Community Profile: Austin Women Software Engineers

Community Profile: Austin Women Software Engineers

As part of ATA’s commitment to community education, we chatted with Sara Ines Calderon of Austin Women Software Engineers – AWE!

Sara Ines CalderonTell us a little bit about your organization! What is Austin Women Software Engineers’ mission and vision for the community?

We’re a collective of folks who missed the pre-pandemic community we’d built through meetups. We decided to have a happy hour and see what happened — and it was so fun we kept going. Since we’re not a formal organization (just volunteers doing these events in our spare time) our mission is to create events where folks can get together for social time and community building; as far as vision, most folks would agree that the tech meetup scene never bounced back from the pandemic, so we’re hoping to contribute to that.

What has been one of the most impactful projects you’ve worked on in Austin?

We’ve had two happy hours that have been so wonderful. I was able to catch up with folks I had not seen in literal YEARS! That feeling where you realize, “Oh I know people who I can reach out to for support,” is the biggest impact from having a community in my personal opinion. We have a “ladies tech recruiting” happy hour coming up next week, it took a longer to organize because another thing that didn’t bounce back from the pandemic is companies’ recruiting budgets! RSVP here!

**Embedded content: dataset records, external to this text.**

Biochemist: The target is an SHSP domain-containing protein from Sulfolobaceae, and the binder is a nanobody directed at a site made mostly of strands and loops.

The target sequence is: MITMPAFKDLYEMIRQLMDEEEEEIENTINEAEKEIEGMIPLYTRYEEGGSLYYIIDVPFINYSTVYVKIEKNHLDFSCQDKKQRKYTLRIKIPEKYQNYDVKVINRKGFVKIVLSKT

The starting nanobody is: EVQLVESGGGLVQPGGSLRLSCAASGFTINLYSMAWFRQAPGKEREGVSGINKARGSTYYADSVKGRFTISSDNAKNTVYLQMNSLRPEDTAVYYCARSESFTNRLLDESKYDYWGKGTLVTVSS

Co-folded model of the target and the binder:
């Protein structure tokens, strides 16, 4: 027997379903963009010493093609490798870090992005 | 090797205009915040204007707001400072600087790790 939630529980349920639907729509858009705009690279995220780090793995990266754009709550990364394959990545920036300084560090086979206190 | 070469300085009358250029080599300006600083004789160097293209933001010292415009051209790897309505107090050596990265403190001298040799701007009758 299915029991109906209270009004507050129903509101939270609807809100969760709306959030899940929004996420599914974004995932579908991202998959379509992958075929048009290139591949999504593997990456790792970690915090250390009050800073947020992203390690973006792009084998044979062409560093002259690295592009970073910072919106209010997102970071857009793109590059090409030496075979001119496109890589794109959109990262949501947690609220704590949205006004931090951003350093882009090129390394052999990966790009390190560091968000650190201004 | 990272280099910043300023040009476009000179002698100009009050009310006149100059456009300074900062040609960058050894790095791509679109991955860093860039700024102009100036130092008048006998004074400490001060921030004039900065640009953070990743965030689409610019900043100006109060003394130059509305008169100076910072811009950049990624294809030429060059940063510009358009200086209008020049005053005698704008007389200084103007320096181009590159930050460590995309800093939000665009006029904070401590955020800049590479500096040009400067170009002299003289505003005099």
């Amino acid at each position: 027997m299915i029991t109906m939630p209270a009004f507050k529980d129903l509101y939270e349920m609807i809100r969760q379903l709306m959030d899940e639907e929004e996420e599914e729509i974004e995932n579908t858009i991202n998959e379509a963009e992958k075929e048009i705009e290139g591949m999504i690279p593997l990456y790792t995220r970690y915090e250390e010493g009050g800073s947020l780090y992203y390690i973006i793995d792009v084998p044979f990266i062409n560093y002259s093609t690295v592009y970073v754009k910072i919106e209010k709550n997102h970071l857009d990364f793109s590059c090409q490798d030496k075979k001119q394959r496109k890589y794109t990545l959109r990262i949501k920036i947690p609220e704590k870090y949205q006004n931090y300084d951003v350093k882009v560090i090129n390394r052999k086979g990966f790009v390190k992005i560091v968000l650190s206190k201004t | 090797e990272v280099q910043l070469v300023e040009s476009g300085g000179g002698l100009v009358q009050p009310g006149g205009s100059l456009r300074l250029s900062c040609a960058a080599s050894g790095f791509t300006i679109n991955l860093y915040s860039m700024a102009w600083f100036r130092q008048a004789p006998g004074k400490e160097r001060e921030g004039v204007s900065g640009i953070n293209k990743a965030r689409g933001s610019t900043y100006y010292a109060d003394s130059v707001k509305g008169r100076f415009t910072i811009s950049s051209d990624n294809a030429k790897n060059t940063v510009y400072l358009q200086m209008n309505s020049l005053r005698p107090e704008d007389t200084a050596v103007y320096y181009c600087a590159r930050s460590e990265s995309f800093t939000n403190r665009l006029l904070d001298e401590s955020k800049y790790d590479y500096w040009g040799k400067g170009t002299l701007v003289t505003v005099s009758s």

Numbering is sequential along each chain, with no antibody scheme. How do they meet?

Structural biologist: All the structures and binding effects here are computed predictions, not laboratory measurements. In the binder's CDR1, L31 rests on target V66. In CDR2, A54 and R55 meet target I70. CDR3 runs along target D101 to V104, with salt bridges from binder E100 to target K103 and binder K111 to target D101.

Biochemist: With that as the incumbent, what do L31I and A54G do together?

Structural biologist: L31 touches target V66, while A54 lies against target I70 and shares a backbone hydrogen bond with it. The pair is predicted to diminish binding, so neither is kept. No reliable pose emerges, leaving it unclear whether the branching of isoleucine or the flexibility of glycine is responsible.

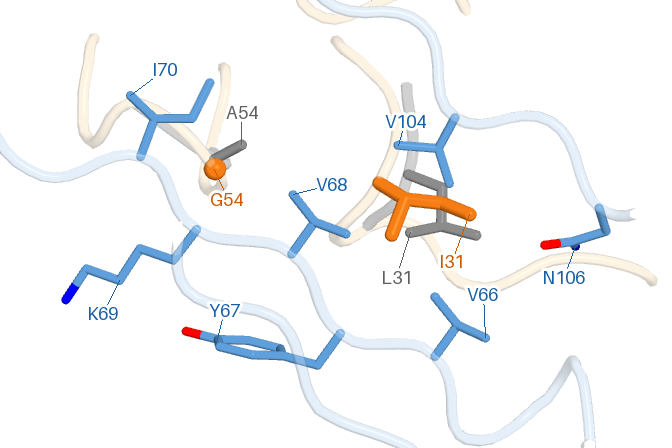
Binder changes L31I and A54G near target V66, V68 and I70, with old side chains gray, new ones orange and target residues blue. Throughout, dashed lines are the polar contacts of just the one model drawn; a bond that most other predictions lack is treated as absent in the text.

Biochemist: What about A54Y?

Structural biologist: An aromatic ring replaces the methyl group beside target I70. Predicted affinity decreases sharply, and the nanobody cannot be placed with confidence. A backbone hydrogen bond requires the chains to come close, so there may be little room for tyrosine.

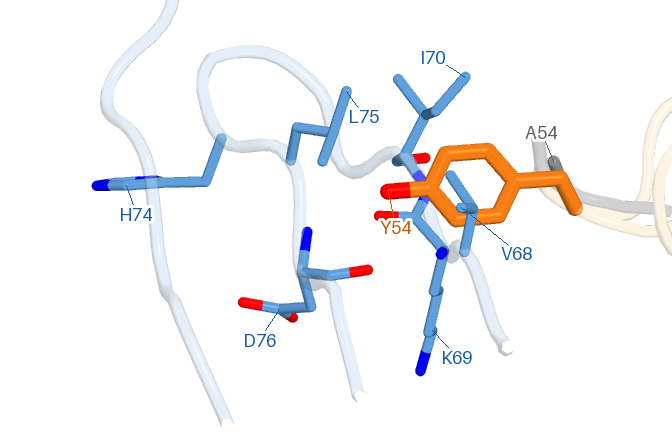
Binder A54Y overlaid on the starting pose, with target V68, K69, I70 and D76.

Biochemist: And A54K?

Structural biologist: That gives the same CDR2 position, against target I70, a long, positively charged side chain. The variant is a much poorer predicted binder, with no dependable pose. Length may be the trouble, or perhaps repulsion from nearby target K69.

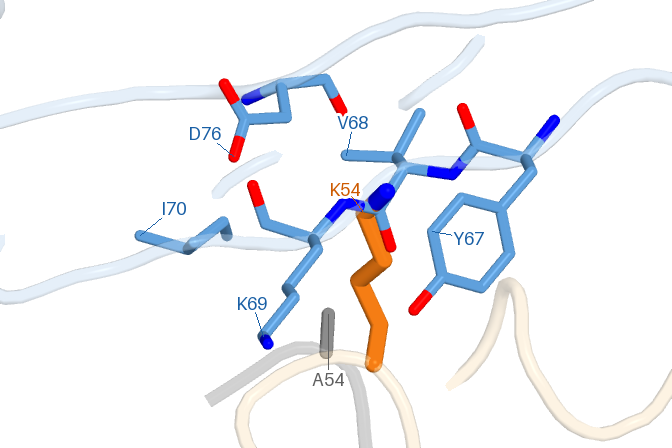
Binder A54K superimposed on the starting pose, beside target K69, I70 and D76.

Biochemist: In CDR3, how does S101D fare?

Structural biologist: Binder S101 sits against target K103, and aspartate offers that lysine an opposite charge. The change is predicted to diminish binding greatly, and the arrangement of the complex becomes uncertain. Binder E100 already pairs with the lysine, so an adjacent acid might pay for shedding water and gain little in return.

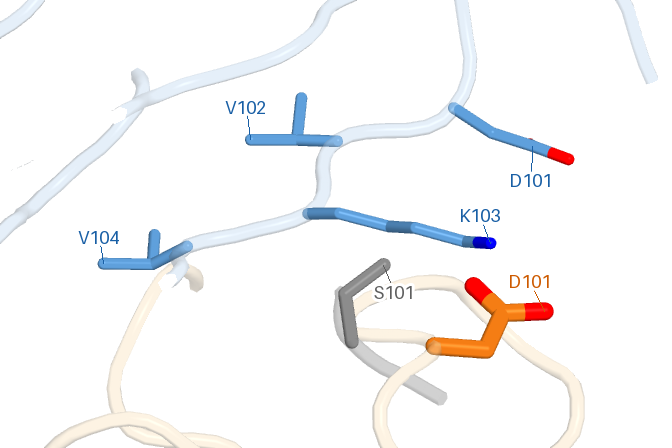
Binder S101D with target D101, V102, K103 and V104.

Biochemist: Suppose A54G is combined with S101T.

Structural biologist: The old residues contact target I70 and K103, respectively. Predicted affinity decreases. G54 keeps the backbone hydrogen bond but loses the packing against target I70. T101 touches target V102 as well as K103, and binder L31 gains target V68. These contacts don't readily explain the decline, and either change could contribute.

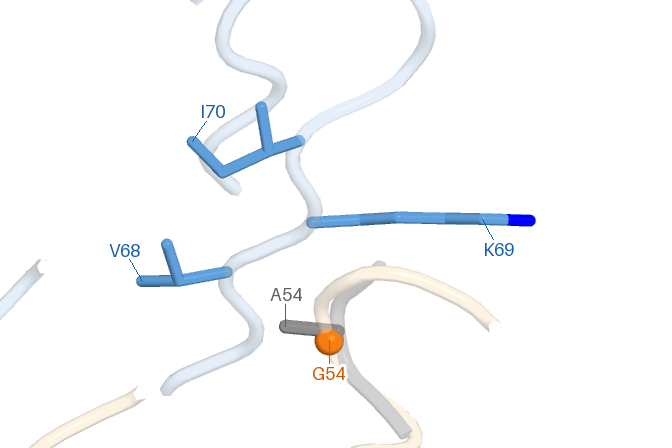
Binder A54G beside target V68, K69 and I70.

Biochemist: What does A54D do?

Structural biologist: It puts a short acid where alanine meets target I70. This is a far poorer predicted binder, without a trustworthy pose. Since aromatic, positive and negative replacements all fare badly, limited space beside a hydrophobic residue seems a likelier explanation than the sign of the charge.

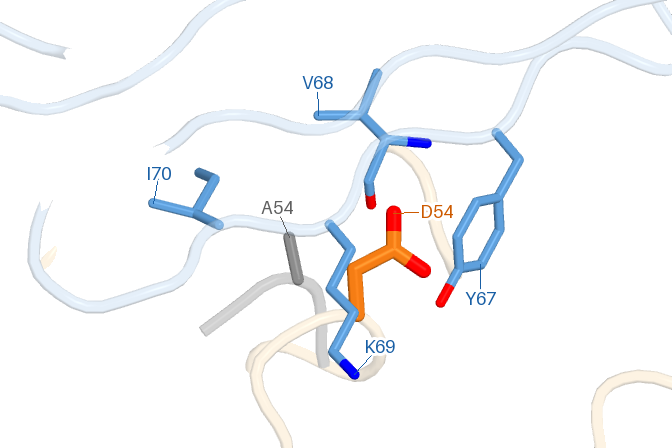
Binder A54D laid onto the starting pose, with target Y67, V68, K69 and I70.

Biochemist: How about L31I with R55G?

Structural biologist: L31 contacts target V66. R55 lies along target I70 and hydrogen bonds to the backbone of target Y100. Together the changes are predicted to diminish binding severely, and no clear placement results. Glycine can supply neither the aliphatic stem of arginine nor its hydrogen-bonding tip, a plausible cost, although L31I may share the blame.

How can the community get involved?

We don’t have a formal website, but we post our events on Eventbrite and LinkedIn, as well as various Slack channels throughout the Austin area. The biggest way folks can volunteer is by spreading the word, and if anyone would like to sponsor our events they can reach out to Sara Ines Calderon on LinkedIn.

Anything else you’d like to share with us?

Would definitely encourage folks in their own communities to start events and create that community. The anti-DEI wave we see in politics and corporate policy has affected a lot of the larger non-profits and organizations that were previously driving some of the larger meetups. No one else, literally, is going to come along and bring meetups back if we don’t do it ourselves.